Some of the TM have metal plates, made from sophisticated alloys, embedded within their chests, perhaps implanted to overcome a genetic weakness in that part of the body.

And now something most difficult to explain.  By roughly the time of Christ, TM somehow had been transplanted across the Atlantic to the Nazca region of Peru, a coastal desert land that they shared with the Nazca tribe of homo sapiens.  There, some of the bodies of TM (the "Nazca Mummies") were buried in caves or tunnels, in what is called diatomaceous earth.  This is a powerful natural desiccant that is used even today to kill insects without poison.  It is assumed that it was used deliberately in the case of the Nazca Mummies to preserve their bodies -- not just skin and bones but internal organs and connective tissues as well -- because we find them now in a remarkable state of preservation after 2000 years or so.  Hence, the Nazca Mummies are not really mummies at all, not having been "mummified!"

The first of the mummies came to light, quite literally, about ten years ago.  Since then, a number have been subjected to intensive investigation by scientists in Peru and Mexico, but also in Petersburg, Russia and in the United States, the last under the auspices of one John McDowell who is, we are told, the eminence grise of forensic sciences in the States.  The research has included carbon dating, state-of-the-art medical scanning, and DNA sequencing that compares the specimens with all known terrestrial species that themselves have been sequenced.  Already, two peer-reviewed papers discussing preliminary results of investigations into their nature and origin have been published in mainstream journals.  Much much more will reach the scientific community and the public (if there is any interest in the public) in the next year or two.
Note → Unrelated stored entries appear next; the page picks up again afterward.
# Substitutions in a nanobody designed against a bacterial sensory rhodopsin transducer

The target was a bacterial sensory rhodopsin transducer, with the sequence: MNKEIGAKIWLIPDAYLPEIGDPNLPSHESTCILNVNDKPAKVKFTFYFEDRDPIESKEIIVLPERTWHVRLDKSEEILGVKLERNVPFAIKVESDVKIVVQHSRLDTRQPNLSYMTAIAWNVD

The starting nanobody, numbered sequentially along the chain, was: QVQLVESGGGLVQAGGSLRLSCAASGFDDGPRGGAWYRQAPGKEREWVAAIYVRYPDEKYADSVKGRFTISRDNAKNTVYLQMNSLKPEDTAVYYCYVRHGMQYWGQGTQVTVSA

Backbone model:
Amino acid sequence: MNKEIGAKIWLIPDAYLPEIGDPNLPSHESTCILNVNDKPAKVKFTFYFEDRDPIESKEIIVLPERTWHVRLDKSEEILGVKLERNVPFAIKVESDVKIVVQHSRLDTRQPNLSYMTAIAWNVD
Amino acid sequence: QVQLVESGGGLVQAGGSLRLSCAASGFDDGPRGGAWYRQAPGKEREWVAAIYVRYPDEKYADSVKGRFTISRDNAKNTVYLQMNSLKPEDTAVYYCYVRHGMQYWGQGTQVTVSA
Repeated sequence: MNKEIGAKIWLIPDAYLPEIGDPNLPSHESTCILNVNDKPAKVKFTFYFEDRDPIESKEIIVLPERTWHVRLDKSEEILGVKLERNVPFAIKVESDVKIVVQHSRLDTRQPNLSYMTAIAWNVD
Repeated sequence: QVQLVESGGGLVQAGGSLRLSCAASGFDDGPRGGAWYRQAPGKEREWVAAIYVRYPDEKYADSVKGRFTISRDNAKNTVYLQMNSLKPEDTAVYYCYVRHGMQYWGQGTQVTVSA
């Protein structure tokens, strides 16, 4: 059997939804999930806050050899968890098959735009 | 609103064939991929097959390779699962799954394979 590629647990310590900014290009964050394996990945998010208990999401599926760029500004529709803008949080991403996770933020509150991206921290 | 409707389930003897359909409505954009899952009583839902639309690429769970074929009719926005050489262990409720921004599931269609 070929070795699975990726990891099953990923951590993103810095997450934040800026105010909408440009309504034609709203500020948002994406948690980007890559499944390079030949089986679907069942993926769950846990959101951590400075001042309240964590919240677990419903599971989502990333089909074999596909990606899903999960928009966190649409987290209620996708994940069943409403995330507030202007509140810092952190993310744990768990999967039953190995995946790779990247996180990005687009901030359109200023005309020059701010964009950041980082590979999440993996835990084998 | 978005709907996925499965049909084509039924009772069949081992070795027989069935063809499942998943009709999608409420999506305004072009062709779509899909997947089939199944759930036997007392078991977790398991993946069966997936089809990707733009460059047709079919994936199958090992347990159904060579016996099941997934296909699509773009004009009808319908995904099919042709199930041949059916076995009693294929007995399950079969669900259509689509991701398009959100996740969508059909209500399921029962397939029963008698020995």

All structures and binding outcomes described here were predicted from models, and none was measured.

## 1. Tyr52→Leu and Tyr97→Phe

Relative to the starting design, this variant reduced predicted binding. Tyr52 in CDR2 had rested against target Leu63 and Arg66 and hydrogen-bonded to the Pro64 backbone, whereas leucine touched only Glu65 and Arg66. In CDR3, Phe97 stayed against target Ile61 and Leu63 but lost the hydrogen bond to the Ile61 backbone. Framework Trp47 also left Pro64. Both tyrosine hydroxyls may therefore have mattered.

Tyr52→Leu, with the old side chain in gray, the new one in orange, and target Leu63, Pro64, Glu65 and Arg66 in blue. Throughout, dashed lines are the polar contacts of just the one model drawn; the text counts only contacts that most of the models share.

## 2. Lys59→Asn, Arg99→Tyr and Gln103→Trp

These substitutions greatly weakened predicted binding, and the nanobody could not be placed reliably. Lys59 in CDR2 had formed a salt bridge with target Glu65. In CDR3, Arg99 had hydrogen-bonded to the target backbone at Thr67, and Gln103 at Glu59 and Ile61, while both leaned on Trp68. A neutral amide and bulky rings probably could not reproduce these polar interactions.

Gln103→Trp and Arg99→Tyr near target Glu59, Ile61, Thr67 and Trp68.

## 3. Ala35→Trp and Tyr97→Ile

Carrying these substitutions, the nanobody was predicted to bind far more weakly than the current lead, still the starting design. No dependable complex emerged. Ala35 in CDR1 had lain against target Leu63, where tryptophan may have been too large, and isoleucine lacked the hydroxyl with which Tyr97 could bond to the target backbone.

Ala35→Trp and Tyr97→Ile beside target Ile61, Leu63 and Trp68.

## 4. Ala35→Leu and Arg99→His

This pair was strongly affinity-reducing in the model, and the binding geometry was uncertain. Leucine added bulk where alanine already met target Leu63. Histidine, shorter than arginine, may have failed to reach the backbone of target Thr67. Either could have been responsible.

Perhaps the best known of the mummies that have been studied is one called "Maria."  Her DNA analysis is so dense with information that scientists can conjecture as to the cause of her death -- a massive infection that was triggered by the eating of raw shellfish that are native to coastal Peru.

So far as we know, there are no elephants in Peru, but the elephant in this particular room is, of course, the implication that TM was made neither by natural evolution alone nor by the Hand of God, at least if God is conceived to be as portrayed in the Bible.  Who was this Someone or SomeThing that intervened in our world?  What was its purpose in doing so?  Is it still among us, or does it lie perhaps just beyond The Veil?

And a more disturbing question still.  Could we ourselves also have arisen, metaphorically speaking, from Someone's petri dish?